===== Data shown =====

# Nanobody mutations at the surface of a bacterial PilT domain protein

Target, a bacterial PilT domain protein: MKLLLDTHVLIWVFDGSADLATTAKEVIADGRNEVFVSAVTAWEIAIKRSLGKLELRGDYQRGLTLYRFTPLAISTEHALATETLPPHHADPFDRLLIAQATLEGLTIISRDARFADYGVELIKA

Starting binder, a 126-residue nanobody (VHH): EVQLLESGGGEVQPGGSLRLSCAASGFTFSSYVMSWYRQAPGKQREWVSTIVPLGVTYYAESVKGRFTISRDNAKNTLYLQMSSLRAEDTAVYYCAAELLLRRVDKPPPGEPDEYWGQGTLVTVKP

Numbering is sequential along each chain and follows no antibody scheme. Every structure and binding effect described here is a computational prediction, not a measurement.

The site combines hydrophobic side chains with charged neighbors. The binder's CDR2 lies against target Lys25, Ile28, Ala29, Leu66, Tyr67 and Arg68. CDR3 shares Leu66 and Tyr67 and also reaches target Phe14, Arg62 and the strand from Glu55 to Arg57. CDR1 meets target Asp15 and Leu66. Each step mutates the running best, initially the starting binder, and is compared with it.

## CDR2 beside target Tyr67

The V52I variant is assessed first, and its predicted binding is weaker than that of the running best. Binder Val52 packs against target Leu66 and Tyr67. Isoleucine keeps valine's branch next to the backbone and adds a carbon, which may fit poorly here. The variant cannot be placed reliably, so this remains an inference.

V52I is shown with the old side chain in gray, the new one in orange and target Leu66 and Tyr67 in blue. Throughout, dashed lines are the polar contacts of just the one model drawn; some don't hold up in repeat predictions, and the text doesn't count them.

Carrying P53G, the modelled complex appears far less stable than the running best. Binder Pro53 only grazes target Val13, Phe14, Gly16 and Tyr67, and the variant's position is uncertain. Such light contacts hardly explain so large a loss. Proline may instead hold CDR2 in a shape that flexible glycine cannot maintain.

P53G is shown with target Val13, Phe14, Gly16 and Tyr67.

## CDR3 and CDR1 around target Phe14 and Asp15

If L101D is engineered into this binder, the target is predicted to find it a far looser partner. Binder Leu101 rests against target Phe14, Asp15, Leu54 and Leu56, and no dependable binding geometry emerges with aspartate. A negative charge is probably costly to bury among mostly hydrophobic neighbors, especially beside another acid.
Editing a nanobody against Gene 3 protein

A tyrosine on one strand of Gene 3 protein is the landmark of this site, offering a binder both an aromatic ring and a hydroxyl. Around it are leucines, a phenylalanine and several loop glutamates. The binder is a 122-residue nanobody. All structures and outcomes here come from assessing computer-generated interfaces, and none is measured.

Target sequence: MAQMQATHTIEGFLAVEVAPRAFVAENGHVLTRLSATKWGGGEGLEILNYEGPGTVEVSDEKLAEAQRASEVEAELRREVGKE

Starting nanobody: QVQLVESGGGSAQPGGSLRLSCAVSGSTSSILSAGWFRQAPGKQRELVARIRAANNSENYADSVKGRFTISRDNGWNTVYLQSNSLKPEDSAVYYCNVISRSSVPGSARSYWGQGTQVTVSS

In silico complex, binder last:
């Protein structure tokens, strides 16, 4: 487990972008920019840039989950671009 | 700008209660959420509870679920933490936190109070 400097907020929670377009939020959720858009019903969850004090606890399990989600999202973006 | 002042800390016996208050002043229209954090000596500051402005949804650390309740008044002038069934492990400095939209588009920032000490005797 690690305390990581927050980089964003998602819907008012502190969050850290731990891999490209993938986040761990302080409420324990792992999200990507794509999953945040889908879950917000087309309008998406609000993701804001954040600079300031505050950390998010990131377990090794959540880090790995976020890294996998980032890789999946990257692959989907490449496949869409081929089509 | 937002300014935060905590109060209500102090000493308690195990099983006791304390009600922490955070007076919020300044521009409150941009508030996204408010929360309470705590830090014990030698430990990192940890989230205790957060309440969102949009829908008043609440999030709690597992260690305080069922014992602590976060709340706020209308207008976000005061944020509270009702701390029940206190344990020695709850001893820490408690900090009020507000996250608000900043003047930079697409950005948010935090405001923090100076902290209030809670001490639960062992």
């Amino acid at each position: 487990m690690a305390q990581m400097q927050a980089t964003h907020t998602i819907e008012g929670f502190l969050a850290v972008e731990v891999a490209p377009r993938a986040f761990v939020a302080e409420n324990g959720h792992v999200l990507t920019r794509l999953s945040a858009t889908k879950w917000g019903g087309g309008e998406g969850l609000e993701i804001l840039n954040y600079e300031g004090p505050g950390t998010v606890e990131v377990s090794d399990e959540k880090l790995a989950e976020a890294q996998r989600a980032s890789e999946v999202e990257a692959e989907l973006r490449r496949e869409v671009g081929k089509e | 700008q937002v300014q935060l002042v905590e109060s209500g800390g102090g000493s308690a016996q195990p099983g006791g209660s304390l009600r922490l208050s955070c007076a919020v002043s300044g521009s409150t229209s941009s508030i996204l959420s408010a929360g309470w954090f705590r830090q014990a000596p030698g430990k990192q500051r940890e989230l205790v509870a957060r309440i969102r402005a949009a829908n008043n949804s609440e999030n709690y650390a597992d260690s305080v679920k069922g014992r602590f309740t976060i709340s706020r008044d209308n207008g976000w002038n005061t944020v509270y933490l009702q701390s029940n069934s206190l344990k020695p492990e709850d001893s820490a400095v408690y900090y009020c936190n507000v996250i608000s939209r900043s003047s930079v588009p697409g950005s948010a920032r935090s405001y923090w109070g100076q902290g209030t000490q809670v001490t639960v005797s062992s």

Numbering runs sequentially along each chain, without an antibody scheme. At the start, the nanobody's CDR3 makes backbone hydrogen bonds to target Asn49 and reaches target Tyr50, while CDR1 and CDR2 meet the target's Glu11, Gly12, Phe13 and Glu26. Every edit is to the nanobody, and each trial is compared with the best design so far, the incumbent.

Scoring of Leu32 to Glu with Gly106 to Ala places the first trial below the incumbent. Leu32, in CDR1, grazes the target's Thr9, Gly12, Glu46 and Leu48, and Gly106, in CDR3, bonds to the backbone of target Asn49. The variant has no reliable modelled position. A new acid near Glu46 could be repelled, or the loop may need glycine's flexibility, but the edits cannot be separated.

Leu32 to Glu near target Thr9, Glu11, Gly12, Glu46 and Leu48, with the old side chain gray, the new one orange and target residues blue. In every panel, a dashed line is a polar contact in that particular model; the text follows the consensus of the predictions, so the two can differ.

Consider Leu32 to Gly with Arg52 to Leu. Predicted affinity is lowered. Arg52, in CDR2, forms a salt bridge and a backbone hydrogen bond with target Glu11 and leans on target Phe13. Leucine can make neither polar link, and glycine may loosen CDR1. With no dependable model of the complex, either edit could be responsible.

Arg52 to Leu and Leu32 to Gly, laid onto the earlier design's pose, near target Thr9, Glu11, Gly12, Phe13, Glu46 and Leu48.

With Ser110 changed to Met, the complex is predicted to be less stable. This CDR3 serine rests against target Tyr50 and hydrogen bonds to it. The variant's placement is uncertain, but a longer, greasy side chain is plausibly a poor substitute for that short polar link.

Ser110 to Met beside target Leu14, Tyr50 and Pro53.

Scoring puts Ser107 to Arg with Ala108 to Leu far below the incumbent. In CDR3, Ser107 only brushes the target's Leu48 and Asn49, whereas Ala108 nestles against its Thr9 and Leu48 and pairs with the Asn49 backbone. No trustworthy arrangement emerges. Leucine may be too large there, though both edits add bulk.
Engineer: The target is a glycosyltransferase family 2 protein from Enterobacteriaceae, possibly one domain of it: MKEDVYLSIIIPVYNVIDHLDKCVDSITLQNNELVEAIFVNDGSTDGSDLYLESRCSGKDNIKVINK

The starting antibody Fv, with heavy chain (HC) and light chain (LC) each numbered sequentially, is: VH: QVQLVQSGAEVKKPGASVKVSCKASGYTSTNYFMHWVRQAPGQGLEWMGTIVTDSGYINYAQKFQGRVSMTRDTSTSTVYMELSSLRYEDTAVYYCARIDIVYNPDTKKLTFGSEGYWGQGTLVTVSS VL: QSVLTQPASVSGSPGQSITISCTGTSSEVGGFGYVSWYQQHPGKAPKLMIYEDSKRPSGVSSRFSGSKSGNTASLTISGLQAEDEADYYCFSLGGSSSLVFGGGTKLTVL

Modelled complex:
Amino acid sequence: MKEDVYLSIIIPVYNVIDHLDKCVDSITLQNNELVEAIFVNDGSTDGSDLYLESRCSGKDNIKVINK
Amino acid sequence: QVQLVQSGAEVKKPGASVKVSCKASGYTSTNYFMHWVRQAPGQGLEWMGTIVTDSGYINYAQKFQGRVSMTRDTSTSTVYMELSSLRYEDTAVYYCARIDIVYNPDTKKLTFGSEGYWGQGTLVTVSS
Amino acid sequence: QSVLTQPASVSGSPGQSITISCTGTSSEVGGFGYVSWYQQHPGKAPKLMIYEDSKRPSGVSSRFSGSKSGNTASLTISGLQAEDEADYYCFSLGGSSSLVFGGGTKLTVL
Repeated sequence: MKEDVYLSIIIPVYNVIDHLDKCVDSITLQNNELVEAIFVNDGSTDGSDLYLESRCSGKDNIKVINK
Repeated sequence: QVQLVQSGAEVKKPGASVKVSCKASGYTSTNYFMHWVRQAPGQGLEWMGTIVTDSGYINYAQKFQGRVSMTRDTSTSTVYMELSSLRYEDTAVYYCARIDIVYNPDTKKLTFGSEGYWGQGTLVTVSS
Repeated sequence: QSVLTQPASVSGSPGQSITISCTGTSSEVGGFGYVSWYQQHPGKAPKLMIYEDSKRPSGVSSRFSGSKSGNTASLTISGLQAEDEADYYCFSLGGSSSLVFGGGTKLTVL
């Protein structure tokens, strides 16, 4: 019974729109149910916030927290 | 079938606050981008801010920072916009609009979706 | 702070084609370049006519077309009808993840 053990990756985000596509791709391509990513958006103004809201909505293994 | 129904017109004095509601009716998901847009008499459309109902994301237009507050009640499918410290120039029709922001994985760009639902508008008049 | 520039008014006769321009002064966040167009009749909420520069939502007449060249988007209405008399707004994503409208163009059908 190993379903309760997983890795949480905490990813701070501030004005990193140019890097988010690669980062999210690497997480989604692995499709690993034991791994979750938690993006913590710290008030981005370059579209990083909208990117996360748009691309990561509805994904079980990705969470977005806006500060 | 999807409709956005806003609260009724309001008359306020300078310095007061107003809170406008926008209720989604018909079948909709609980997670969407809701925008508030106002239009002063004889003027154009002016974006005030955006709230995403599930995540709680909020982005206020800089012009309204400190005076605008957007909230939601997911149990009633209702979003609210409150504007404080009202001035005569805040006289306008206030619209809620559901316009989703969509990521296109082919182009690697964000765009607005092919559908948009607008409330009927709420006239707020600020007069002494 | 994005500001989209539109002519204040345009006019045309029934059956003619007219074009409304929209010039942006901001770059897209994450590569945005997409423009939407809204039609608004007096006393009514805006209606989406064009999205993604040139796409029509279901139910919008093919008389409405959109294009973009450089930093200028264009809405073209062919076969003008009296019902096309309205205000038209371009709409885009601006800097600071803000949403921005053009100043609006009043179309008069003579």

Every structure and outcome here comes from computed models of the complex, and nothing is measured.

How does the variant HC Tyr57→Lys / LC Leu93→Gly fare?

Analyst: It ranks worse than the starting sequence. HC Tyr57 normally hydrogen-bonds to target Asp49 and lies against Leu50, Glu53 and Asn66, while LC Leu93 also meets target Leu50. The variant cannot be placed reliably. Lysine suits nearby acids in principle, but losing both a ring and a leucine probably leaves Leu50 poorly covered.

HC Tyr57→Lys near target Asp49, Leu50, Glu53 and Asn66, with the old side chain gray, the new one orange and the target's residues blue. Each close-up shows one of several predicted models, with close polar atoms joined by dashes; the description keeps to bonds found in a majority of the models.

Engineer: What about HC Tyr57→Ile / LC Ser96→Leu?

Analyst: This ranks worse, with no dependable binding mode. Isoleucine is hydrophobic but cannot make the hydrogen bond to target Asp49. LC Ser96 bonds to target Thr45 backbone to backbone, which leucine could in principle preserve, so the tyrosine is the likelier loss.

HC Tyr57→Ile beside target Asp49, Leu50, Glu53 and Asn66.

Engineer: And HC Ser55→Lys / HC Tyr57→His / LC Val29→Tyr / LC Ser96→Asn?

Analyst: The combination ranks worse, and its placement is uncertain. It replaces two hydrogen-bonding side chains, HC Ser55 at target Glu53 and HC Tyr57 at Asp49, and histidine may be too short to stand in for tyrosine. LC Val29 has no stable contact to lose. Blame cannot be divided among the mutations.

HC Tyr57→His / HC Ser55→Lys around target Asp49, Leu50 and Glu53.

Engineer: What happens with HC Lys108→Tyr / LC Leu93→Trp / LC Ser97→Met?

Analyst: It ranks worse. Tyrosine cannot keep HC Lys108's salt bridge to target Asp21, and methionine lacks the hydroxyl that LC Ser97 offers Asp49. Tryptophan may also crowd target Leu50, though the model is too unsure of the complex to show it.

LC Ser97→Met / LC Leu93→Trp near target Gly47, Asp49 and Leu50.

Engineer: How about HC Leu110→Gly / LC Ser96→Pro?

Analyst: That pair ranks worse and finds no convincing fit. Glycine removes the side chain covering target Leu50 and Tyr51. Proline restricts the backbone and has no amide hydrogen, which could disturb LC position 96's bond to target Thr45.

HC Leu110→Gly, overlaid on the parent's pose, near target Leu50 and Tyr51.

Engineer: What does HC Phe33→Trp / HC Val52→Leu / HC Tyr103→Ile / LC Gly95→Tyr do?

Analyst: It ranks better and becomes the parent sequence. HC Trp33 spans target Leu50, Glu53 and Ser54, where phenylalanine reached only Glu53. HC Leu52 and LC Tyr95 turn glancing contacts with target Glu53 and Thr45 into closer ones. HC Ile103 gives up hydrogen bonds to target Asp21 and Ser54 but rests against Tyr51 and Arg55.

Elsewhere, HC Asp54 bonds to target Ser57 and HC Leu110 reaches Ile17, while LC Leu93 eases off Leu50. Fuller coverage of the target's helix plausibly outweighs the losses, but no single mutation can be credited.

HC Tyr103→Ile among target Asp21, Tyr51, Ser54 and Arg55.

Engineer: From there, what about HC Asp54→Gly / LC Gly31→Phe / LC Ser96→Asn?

=====

- Problem statement: Work through the records above. Copy every line with the string "bacterial".

- Problem solution:
# Nanobody mutations at the surface of a bacterial PilT domain protein
Target, a bacterial PilT domain protein: MKLLLDTHVLIWVFDGSADLATTAKEVIADGRNEVFVSAVTAWEIAIKRSLGKLELRGDYQRGLTLYRFTPLAISTEHALATETLPPHHADPFDRLLIAQATLEGLTIISRDARFADYGVELIKA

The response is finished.